就像那晚,她没能从鼠耳处得知,他究竟是如何穿过结界的。
但他能闯进来,就意味着结界并非无懈可击,难道二位尊上不追究吗?而且,他能闯进来,其他人是否也能闯进来?
傀儡木人上附有裁月尊上的灵力,崔雪时已学会用它修补和巩固结界。
现下尊上们不在,她和崔寂便只能靠自己。
申时刚过,晚霞欲燃,崔寂料理完院中杂务,便回房练功。
其实,他白天就已练过三个多时辰的御器、御灵和剑招,唯有到了晚间,“伺候”师姐吃饱喝足后,才能央着她,共修灵力。
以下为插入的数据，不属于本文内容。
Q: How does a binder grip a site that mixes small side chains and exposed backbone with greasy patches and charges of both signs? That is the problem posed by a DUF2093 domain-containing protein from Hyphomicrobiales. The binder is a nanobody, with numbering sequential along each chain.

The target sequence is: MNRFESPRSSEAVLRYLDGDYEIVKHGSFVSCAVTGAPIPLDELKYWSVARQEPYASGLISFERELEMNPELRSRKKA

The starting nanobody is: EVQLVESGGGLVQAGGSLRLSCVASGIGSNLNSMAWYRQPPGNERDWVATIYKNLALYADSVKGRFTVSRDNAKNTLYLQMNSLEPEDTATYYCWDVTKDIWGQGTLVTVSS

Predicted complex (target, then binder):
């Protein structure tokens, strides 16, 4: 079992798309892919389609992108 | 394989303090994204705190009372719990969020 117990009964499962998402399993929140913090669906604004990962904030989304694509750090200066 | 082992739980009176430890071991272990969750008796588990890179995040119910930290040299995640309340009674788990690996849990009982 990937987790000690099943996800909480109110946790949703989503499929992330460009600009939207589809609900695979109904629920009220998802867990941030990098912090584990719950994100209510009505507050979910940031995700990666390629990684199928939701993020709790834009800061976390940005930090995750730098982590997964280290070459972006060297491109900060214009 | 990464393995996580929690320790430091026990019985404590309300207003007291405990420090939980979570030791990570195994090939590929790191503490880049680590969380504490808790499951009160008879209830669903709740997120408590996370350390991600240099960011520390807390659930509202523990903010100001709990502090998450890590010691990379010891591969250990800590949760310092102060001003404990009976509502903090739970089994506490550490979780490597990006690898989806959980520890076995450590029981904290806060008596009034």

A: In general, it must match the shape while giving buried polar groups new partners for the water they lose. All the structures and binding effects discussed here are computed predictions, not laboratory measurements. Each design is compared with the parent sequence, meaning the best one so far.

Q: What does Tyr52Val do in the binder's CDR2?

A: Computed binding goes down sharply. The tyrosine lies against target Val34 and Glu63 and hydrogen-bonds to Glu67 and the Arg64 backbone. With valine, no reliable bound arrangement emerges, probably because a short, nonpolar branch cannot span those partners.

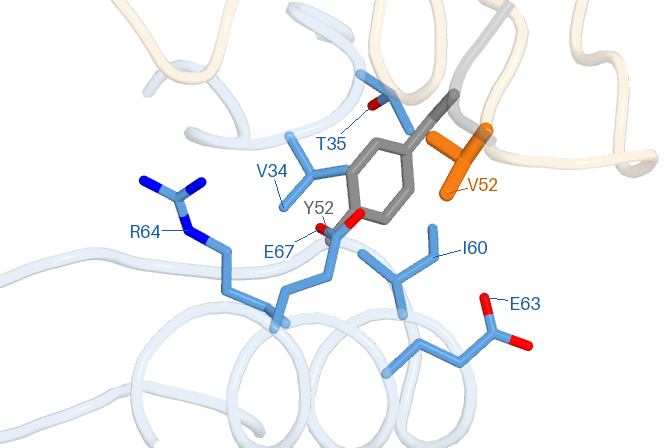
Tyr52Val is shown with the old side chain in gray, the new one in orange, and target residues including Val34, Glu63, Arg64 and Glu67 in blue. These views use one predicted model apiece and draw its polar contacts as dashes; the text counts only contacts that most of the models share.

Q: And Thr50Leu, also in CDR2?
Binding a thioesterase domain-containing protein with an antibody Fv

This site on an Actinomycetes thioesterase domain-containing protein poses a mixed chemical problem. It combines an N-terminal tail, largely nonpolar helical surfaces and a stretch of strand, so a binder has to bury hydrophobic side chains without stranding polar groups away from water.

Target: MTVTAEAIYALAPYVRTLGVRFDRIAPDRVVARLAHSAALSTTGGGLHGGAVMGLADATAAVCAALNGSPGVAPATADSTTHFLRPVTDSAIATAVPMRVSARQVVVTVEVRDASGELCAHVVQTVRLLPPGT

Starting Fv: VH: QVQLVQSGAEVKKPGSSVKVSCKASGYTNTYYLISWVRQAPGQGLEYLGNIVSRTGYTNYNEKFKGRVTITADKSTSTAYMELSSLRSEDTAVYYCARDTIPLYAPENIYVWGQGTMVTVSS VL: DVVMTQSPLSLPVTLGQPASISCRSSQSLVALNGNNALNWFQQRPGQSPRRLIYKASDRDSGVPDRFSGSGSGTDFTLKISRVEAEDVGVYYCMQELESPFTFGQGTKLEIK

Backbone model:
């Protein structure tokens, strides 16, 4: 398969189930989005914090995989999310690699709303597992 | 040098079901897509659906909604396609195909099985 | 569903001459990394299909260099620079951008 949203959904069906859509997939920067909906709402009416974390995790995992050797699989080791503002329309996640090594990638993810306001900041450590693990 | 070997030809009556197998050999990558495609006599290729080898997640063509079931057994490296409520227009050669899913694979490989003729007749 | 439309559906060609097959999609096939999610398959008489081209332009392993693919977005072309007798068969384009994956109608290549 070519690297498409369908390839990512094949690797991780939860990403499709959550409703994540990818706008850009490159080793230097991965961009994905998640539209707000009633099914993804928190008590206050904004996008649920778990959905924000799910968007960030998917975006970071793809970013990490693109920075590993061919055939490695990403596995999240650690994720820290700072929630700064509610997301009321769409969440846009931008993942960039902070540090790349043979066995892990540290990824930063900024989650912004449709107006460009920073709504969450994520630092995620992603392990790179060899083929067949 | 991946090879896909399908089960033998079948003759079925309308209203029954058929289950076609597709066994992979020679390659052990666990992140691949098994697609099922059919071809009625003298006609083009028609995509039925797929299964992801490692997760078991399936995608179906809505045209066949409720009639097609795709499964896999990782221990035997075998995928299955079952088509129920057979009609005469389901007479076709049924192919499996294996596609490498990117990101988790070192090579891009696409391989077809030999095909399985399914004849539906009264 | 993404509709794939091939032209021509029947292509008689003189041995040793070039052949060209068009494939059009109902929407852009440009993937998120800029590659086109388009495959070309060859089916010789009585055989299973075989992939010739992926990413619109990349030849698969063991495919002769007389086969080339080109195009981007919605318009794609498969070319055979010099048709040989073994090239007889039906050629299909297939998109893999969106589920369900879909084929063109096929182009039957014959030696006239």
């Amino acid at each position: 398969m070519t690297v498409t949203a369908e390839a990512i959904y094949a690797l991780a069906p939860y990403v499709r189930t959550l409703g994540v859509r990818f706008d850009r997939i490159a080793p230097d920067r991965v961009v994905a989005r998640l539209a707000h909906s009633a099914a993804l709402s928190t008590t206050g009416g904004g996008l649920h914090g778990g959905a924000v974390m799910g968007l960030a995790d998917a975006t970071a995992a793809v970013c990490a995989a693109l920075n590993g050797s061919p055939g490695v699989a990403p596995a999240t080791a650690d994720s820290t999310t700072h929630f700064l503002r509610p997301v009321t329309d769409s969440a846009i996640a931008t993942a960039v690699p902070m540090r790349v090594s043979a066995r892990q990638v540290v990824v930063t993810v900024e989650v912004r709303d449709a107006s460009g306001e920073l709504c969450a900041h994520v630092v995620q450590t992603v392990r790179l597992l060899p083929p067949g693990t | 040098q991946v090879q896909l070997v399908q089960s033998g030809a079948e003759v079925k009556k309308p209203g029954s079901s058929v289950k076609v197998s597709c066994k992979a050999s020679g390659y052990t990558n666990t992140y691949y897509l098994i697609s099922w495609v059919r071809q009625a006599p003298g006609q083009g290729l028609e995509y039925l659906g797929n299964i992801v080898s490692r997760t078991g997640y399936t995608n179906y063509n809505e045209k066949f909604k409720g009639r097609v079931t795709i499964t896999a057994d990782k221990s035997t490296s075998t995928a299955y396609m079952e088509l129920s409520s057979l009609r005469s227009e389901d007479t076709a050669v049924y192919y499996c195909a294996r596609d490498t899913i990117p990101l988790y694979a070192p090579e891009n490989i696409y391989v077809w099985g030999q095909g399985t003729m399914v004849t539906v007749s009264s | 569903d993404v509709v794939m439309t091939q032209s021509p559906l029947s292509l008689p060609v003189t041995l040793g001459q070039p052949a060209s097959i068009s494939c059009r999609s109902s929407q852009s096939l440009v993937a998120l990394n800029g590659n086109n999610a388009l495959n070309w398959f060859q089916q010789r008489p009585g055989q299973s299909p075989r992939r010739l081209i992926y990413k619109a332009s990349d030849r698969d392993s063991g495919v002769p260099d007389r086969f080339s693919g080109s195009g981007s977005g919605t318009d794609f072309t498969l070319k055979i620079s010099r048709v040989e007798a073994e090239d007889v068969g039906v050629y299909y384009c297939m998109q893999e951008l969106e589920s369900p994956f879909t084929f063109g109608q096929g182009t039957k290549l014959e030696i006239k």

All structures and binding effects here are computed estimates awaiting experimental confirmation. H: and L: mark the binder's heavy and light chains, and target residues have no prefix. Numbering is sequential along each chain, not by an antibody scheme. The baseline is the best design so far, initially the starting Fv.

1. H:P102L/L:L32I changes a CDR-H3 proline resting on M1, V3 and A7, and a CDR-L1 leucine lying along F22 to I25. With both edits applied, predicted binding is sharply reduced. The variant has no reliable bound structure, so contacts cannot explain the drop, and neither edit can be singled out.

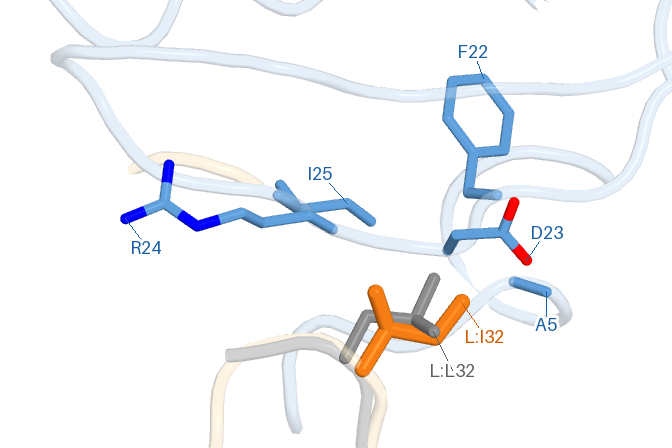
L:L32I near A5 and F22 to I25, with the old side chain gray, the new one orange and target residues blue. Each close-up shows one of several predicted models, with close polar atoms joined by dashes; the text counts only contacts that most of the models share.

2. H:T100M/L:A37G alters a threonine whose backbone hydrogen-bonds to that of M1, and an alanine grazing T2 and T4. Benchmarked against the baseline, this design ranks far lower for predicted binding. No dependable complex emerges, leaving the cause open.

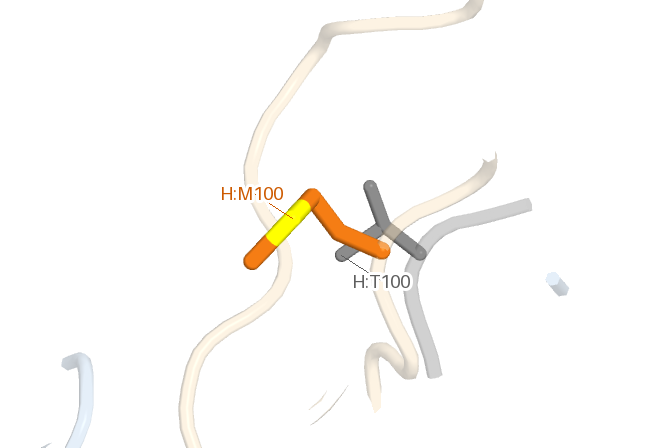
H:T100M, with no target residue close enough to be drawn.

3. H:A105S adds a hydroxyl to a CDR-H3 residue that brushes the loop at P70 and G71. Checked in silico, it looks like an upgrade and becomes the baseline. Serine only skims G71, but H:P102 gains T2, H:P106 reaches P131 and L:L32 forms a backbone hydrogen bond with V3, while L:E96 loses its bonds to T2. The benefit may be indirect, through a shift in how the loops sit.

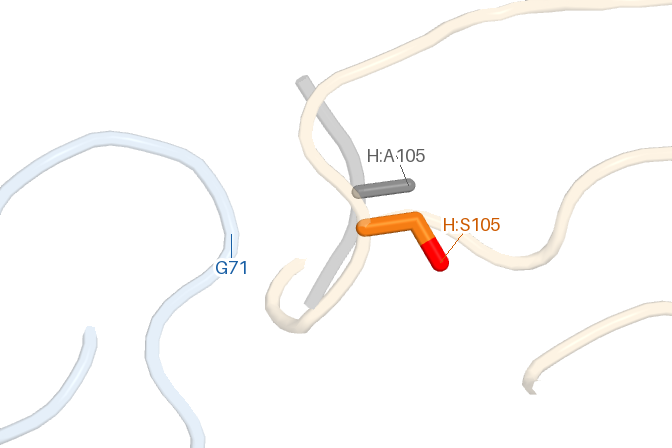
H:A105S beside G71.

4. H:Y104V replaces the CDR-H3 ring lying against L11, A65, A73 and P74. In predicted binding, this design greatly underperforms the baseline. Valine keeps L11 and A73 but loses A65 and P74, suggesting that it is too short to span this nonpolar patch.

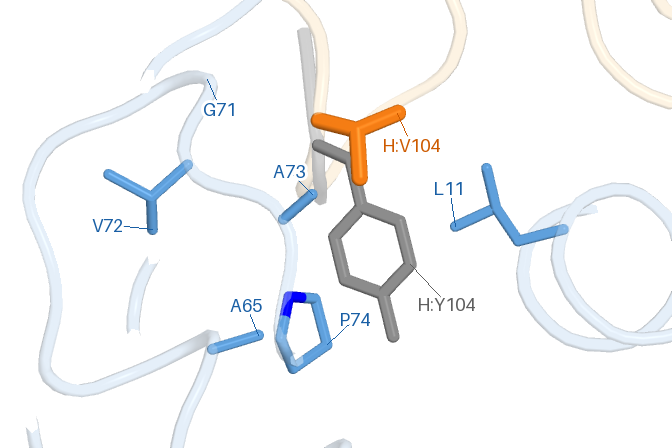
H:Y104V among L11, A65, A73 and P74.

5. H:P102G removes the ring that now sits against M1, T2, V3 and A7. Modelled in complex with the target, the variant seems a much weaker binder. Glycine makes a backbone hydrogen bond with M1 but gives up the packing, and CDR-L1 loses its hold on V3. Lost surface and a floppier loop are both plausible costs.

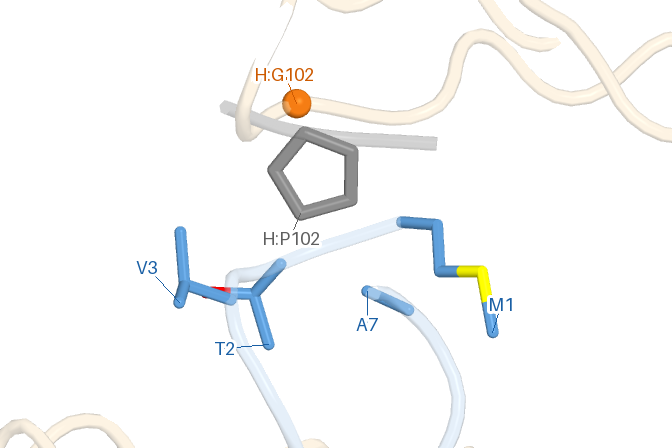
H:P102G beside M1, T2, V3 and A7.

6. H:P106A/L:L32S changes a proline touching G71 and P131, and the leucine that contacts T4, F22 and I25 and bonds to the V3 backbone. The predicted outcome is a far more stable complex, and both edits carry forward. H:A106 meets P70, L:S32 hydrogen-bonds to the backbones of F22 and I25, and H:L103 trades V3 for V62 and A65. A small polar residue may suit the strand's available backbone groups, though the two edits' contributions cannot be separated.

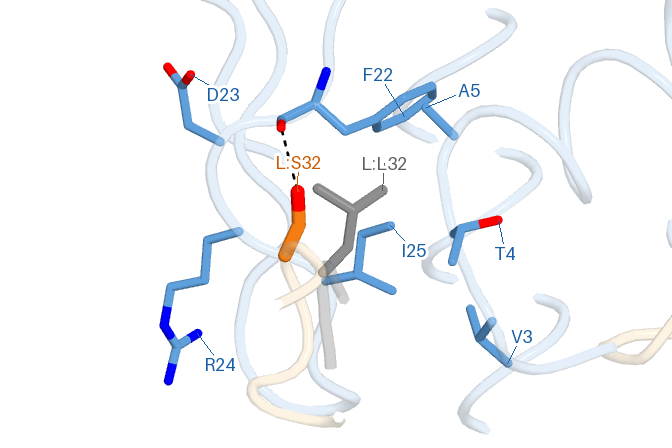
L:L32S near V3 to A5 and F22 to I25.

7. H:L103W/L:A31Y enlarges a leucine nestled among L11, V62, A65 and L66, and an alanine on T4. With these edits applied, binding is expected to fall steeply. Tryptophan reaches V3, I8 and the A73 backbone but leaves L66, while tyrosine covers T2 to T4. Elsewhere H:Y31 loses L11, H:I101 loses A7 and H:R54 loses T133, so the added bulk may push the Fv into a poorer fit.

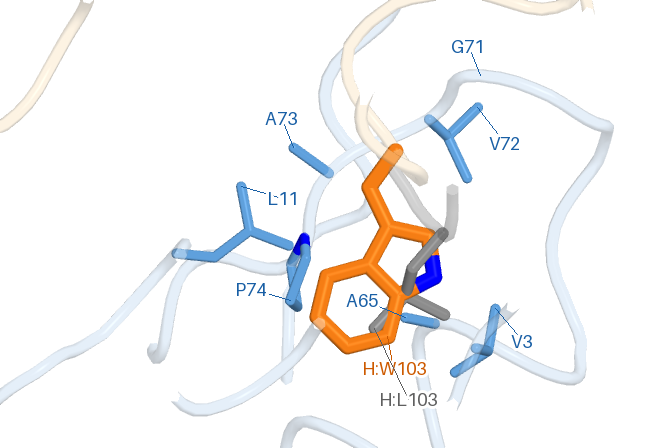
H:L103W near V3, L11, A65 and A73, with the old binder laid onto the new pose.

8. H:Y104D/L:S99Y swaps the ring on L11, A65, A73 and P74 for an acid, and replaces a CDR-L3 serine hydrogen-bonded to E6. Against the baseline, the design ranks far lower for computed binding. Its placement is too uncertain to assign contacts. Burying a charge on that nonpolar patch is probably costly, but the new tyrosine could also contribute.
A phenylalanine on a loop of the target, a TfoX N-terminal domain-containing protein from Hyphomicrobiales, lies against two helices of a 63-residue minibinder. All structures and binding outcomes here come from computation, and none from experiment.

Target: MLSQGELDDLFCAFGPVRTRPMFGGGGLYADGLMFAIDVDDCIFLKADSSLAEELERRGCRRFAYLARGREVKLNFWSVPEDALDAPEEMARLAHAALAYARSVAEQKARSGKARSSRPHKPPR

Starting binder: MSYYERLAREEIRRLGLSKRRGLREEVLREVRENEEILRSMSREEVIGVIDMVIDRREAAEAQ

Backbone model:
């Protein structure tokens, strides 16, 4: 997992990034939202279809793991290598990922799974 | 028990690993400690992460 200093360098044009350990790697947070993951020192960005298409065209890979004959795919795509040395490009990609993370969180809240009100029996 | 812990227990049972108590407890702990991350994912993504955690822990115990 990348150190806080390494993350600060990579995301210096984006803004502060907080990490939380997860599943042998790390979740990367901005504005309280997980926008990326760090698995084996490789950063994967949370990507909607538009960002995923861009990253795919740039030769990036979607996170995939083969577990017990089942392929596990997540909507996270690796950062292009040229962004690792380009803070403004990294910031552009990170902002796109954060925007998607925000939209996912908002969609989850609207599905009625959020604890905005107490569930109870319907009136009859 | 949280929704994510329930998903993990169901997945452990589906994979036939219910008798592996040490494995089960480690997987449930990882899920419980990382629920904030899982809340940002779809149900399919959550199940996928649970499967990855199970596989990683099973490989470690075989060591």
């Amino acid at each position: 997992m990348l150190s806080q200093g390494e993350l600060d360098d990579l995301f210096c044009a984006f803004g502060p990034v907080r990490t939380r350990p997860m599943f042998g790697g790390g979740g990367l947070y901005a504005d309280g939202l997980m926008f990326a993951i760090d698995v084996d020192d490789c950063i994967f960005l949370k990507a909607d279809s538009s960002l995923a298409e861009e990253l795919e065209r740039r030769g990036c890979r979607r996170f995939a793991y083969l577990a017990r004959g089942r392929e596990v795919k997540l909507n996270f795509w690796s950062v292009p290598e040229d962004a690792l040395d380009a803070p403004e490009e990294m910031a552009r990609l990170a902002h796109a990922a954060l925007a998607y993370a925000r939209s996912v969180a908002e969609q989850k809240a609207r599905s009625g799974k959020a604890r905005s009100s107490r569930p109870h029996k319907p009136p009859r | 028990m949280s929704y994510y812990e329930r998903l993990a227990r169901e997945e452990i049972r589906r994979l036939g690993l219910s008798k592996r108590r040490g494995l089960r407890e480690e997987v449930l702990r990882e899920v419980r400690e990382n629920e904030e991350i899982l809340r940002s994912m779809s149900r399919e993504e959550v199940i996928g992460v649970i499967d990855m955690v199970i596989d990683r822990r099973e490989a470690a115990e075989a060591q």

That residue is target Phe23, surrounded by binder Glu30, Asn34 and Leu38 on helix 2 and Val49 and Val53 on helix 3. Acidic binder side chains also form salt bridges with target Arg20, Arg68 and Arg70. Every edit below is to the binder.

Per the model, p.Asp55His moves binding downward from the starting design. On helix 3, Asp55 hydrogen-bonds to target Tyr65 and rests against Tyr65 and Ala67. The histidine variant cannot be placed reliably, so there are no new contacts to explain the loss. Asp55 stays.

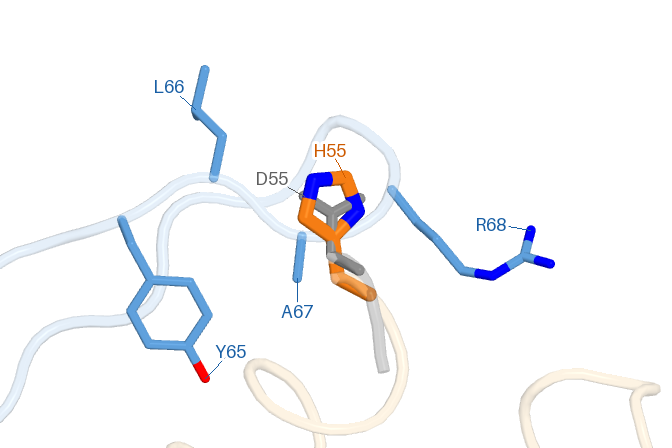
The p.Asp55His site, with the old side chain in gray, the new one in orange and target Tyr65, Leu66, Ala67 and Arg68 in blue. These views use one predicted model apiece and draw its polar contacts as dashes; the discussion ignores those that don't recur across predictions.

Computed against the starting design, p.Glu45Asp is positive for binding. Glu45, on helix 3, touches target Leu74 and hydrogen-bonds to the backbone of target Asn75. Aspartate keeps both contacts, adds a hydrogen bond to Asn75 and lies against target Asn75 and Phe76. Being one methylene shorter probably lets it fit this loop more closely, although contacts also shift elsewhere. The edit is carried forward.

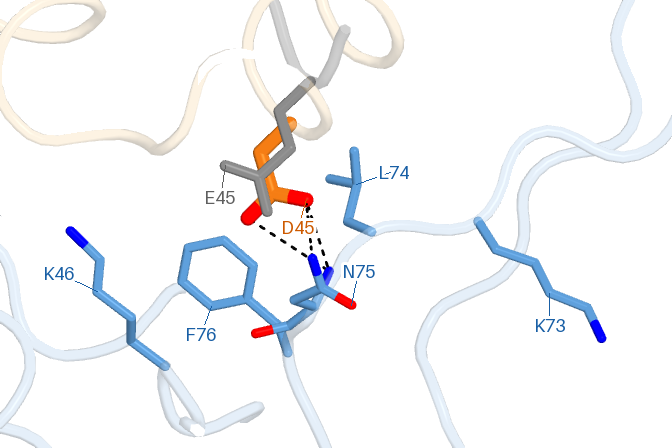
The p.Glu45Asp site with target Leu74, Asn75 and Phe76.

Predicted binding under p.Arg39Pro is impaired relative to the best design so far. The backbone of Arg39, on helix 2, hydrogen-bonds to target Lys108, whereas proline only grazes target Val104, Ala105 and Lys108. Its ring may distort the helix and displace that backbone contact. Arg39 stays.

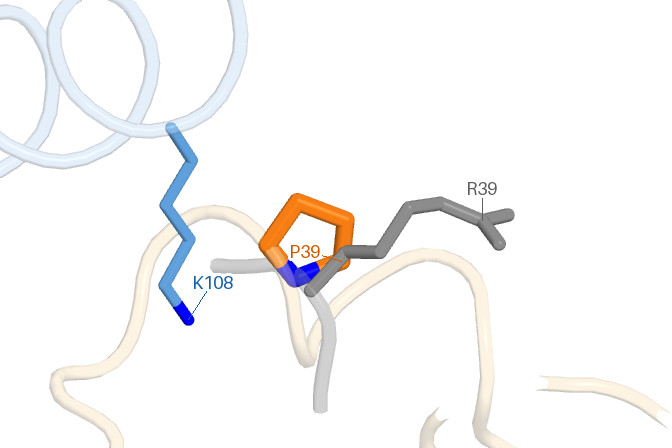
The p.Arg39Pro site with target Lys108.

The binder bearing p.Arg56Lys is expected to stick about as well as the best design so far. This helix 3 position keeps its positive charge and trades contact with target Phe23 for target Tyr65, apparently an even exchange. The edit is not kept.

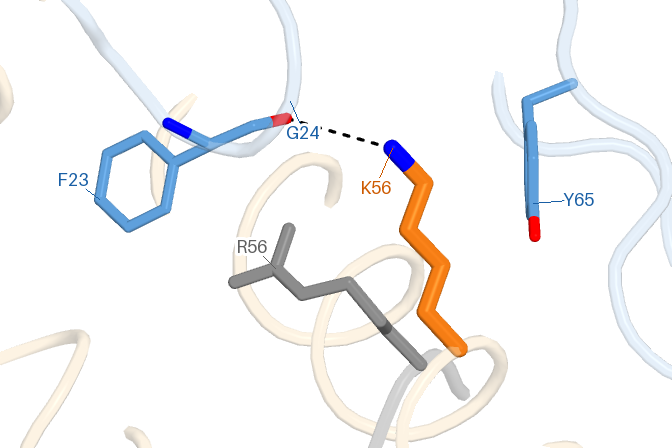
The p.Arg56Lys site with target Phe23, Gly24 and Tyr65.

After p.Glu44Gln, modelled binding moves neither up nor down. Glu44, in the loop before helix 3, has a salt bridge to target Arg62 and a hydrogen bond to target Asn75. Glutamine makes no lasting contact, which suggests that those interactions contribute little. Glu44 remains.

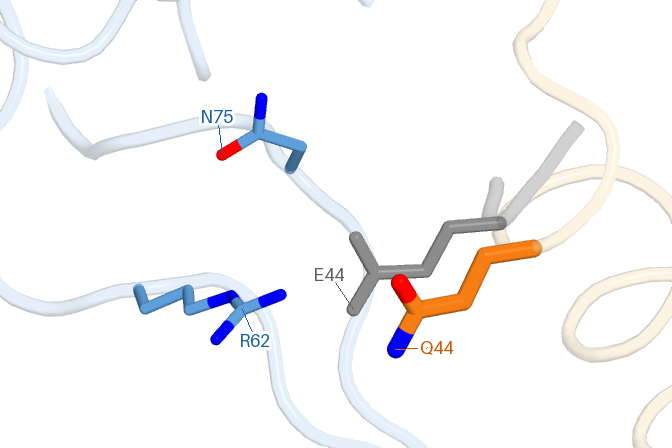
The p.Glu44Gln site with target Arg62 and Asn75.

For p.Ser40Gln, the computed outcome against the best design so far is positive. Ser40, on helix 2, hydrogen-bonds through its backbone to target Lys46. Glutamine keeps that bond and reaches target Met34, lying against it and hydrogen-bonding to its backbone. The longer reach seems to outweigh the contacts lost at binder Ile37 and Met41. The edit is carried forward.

“师姐,我们得快一些了。”崔寂巴不得整日与她待在一起。
“与你合修十分有效,不过,就算你是块良田,也不能每天都……”崔雪时的确不爱苦修,但每次她只需引渡灵力,而崔寂则需运转几个周天,再行反哺,着实是太辛苦了。
但这话说出来,就有些怪怪的。
毕竟谁没看过几本闲书?书中常把崔寂这种体格称为“炉鼎”,被共修之人狎昵把玩,描绘时多的是淫词浪语。
崔寂年过二十,稚气全然褪去,因练功勤勉,胸膛宽阔结实,骨骼匀称有力,加之丰神俊朗的样貌,若搁到外面,也是无数女修倾心仰慕的对象。
任崔雪时再怎么直率洒脱,也不好当面同他开这样不着边际的玩笑。
偏巧,貌美师弟浑然不觉她在想什么,只委屈巴巴道:“师姐,你觉得我不行。”
崔雪时脸上烧起来:“……你行,你行的,是我,我困了,想睡觉了。”
她躲到床榻上,拿被子蒙住自己,以为不理他,他识趣的话就会自己走了。
岂料崔寂根本没离开,而是也爬上去,隔着被子贴着她,半晌都没动。
“云暄?”崔雪时露出一双眼睛,悄悄钻出来看他。
“师姐。”晕黄的烛光在崔寂脸上投落一片阴影,他那双瞎掉的眼睛显得更为苦楚,“让我抱一会好不好?就抱一会儿。”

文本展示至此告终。